Punj Lloyd: tackling the debt beast before it gets too big

Debabrata Das New Delhi | Updated on January 20, 2018

Medicity project in Gurgaon constructed by Punj Lloyd… despite the debt, the company’s reputation for completing projects with complete quality control has remained intact







While the going is tough, analysts expect the company to bounce back soon

Infrastructure developer Punj Lloyd Ltd, set up in its present avatar in 1988, had grown quickly into a $2.6-billion business house within two decades.

The group has been at the forefront of tapping international opportunities, helping it weather even the most sluggish phases in the Indian infrastructure space.

However, over the last two to three years, the group’s fortunes have hit the rough seas.

From a debt to equity ratio of 1.6 in the 2011-12 fiscal, the company’s debt to equity ratio ballooned to 6.3 by end 2014-15.

“The increase in debt was due to our requirement for implementation of infrastructure projects which are since then on-stream.

“The economic conditions have contributed in affecting the company’s cash flow, owing to non-realisation of receivables and relatively slow order booking in a few verticals and geographies.

“With the money being held up for long periods, the working capital cycle of the company was stretched, resulting in increase in debt,” a Punj Lloyd spokesperson told BusinessLine.

Analysts do expect a revival in Punj Lloyd’s fortunes in the not-too-distant future.
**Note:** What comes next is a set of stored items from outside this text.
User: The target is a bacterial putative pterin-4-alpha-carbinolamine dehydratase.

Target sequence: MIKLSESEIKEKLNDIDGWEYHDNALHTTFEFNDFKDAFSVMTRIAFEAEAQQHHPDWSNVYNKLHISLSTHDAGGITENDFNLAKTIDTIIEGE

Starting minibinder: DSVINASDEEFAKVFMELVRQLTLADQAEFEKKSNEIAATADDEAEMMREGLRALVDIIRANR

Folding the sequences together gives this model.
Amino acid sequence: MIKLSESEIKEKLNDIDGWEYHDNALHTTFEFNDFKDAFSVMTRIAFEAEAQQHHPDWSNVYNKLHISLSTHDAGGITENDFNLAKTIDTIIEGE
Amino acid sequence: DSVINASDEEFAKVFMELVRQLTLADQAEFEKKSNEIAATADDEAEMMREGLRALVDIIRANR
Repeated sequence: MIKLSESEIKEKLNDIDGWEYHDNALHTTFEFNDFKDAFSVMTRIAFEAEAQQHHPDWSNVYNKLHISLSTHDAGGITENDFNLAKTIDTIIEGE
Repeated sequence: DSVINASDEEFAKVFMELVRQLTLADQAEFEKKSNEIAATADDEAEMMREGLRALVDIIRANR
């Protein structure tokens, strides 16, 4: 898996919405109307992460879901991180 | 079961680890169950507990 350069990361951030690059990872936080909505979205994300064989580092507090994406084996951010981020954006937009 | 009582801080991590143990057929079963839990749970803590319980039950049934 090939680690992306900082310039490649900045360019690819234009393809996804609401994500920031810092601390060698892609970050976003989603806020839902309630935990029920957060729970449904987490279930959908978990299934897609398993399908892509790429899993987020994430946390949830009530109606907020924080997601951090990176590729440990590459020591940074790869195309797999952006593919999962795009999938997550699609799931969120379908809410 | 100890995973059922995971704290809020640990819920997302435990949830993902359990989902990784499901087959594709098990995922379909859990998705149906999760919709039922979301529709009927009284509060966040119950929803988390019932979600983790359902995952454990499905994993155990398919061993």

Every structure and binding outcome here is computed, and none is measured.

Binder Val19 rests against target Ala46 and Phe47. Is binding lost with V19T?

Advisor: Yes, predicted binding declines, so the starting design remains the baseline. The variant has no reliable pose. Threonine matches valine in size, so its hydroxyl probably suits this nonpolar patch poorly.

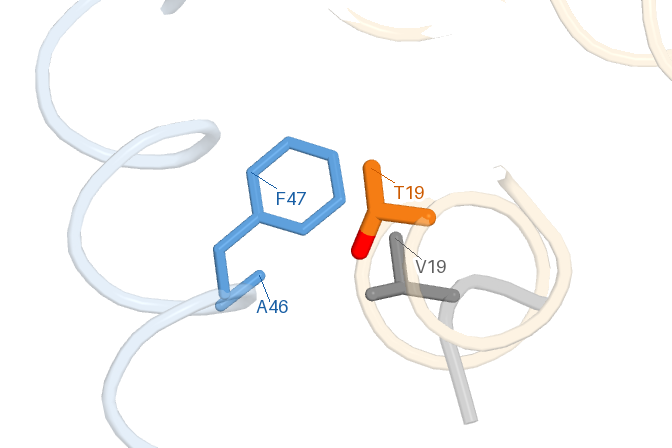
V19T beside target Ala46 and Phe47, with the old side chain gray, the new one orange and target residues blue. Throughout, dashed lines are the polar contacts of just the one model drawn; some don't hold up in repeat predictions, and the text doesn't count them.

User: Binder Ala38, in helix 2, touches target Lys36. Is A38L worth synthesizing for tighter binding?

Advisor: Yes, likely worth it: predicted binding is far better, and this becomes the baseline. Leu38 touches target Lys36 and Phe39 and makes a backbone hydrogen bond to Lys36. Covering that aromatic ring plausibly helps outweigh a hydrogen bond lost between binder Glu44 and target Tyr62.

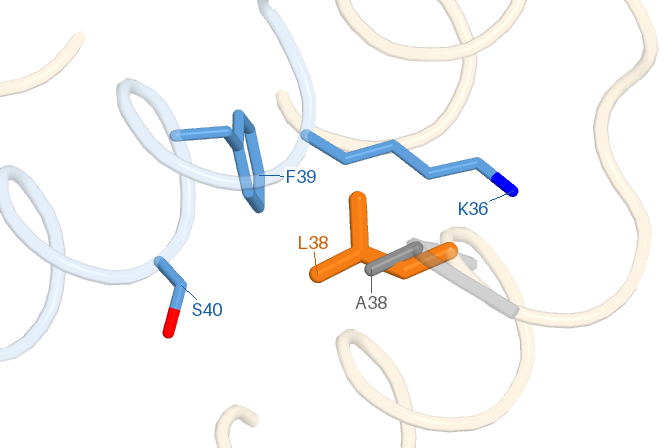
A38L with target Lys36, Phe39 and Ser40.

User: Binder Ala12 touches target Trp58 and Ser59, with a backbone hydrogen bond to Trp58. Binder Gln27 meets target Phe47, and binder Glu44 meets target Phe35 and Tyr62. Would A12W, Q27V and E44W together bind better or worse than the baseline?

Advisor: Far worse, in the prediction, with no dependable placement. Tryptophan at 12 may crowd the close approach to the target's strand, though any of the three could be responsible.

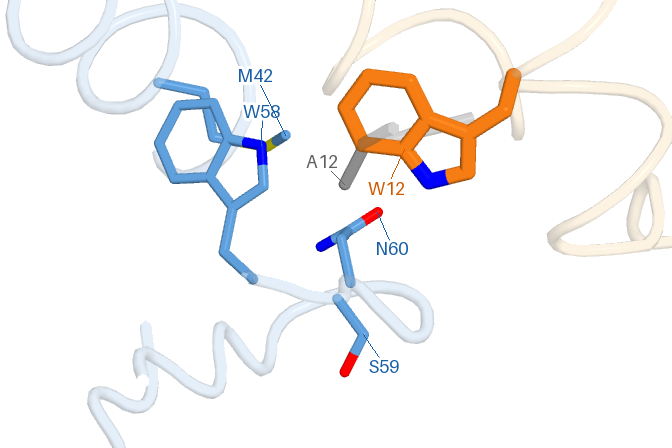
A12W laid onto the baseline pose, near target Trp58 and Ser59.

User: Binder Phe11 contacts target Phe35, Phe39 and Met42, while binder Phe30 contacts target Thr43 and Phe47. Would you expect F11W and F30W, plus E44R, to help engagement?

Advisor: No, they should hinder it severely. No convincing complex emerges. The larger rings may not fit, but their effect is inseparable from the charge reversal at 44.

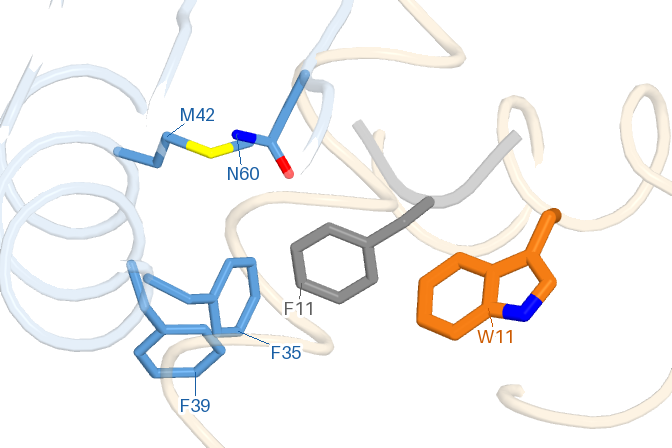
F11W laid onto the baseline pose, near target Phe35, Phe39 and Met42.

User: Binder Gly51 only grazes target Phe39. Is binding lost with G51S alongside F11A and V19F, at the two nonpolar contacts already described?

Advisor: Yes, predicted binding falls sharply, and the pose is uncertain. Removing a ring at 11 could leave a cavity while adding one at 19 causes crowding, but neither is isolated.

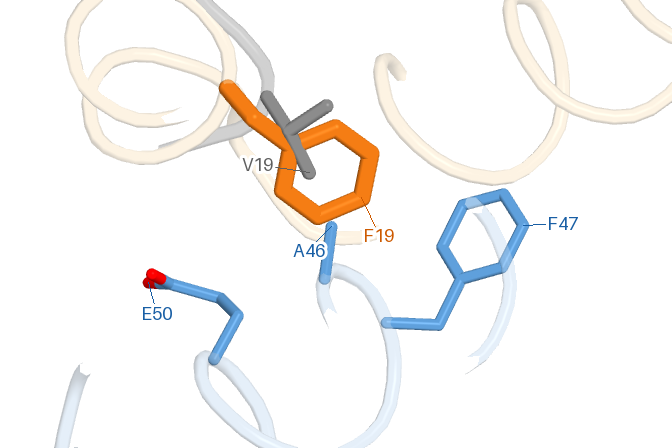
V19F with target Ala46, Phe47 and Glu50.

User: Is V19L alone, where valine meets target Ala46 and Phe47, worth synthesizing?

“I think the company has been very strict about its balance sheet health. From 2012-13 onwards when its debt to equity ratio crossed 2, they have actively looked to reduce debt by getting out of non-core businesses,” said a Mumbai-based analyst with a foreign brokerage firm. Despite the debt, Punj Lloyd’s reputation for completing projects with complete quality control has remained intact, according to industry watchers and analysts.
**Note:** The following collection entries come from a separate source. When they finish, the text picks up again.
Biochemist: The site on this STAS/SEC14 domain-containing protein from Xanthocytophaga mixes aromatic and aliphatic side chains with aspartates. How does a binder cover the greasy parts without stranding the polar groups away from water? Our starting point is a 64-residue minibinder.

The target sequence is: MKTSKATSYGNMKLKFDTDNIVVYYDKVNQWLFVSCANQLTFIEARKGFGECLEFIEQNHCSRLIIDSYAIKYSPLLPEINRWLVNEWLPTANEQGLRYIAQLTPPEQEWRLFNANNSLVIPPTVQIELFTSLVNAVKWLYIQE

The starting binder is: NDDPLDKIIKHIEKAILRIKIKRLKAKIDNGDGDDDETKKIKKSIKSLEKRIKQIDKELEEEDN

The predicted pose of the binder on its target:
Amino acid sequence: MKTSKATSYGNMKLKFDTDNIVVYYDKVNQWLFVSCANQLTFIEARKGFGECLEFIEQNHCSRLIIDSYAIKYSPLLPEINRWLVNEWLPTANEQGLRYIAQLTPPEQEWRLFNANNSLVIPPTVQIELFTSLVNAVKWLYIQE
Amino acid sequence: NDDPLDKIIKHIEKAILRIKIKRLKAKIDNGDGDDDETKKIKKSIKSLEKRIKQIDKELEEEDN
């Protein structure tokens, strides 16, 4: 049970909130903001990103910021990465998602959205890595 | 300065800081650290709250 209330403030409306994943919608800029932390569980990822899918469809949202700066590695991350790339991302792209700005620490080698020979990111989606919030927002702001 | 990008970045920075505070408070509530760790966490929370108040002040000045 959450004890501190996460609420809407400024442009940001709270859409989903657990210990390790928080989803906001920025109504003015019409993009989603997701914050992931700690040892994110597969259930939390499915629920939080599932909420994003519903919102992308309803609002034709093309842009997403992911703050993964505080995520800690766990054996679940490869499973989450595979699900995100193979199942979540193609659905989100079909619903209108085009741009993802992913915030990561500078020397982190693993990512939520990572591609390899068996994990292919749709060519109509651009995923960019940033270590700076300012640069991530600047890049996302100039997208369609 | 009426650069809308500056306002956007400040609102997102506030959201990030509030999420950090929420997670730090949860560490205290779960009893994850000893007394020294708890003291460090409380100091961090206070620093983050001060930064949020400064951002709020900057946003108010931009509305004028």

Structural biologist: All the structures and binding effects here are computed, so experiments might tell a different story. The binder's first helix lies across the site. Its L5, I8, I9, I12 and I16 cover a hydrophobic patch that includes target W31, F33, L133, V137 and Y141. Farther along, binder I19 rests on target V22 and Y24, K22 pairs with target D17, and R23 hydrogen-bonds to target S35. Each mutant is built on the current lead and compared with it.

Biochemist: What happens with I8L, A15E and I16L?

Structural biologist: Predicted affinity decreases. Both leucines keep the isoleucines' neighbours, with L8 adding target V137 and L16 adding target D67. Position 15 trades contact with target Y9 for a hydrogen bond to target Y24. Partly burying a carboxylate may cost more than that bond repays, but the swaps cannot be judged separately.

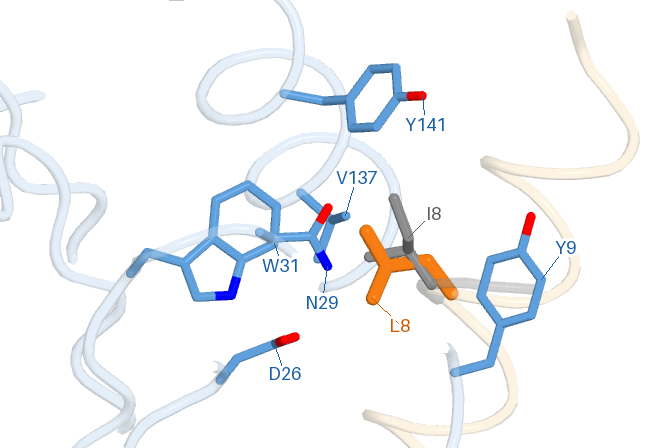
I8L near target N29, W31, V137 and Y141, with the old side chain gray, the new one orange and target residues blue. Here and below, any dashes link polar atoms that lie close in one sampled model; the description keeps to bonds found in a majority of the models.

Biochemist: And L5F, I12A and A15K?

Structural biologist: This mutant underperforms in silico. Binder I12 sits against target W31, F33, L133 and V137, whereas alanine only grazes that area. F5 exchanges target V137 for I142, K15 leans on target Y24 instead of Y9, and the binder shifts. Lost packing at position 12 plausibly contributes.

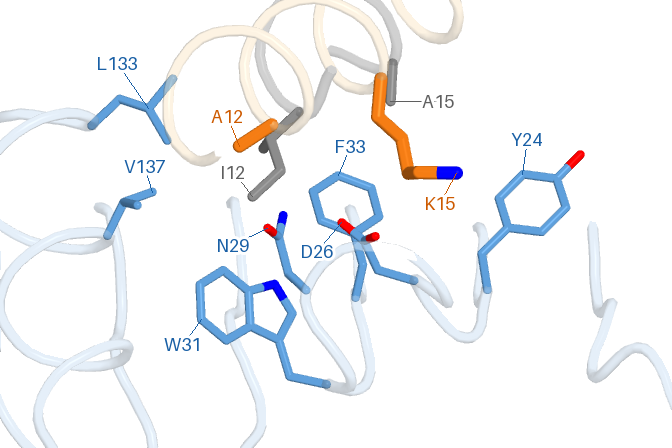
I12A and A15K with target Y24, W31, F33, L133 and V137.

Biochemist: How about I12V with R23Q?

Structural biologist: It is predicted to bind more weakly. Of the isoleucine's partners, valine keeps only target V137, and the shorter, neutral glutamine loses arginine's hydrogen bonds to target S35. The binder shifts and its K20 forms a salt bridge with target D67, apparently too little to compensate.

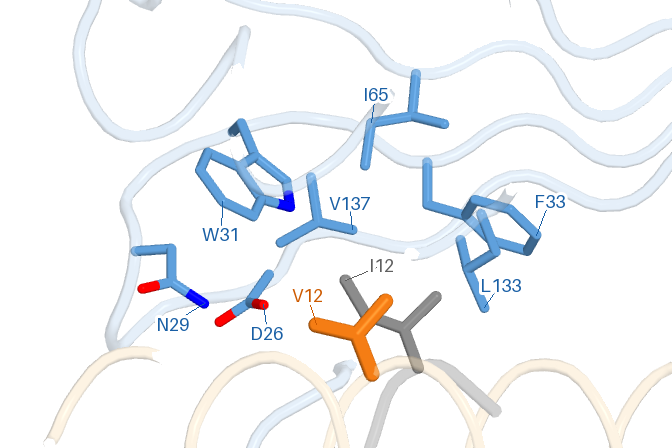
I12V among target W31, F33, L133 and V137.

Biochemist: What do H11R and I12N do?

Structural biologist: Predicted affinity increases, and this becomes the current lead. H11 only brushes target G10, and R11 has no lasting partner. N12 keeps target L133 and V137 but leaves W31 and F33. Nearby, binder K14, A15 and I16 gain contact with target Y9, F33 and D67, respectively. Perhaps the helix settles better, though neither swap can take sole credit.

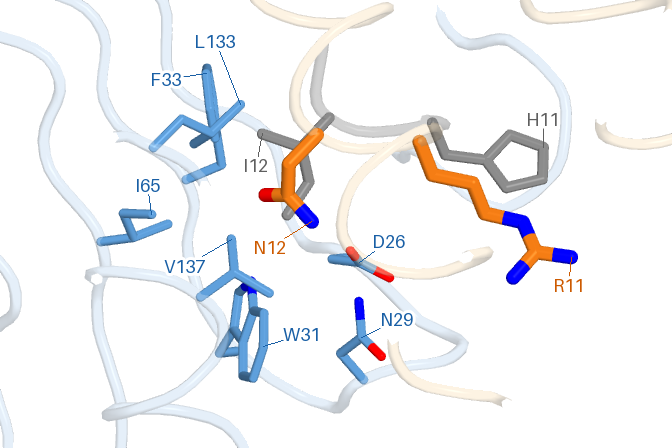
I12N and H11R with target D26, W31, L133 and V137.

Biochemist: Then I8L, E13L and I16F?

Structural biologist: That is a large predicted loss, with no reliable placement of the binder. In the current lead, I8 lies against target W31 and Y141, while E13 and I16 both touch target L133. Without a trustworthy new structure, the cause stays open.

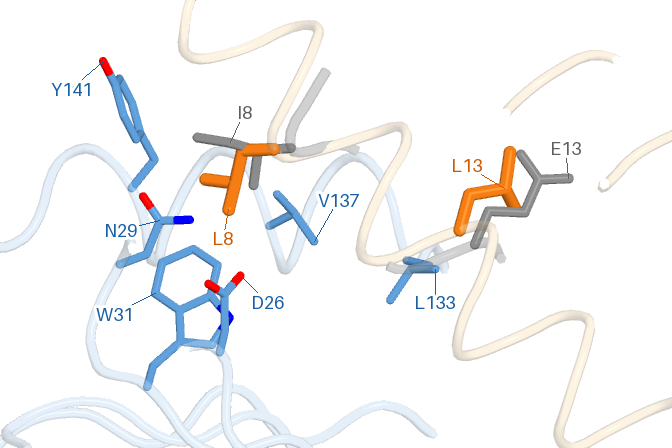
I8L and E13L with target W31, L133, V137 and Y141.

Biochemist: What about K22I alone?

“Punj Lloyd was amongst the first infrastructure companies in India to pick up projects abroad. They have piled up debt, but they generally are known to hand over the projects on time. In fact, maintaining this reputation over since the 2011 slowdown in the Indian economy would be one of the big contributing factors to their debt increasing,” a consultant with a global audit and consultancy firm said. “There would be many EPC companies who would just stall a project if the client was not in position to make payments. But one has never heard such things come from the Punj Lloyd group.”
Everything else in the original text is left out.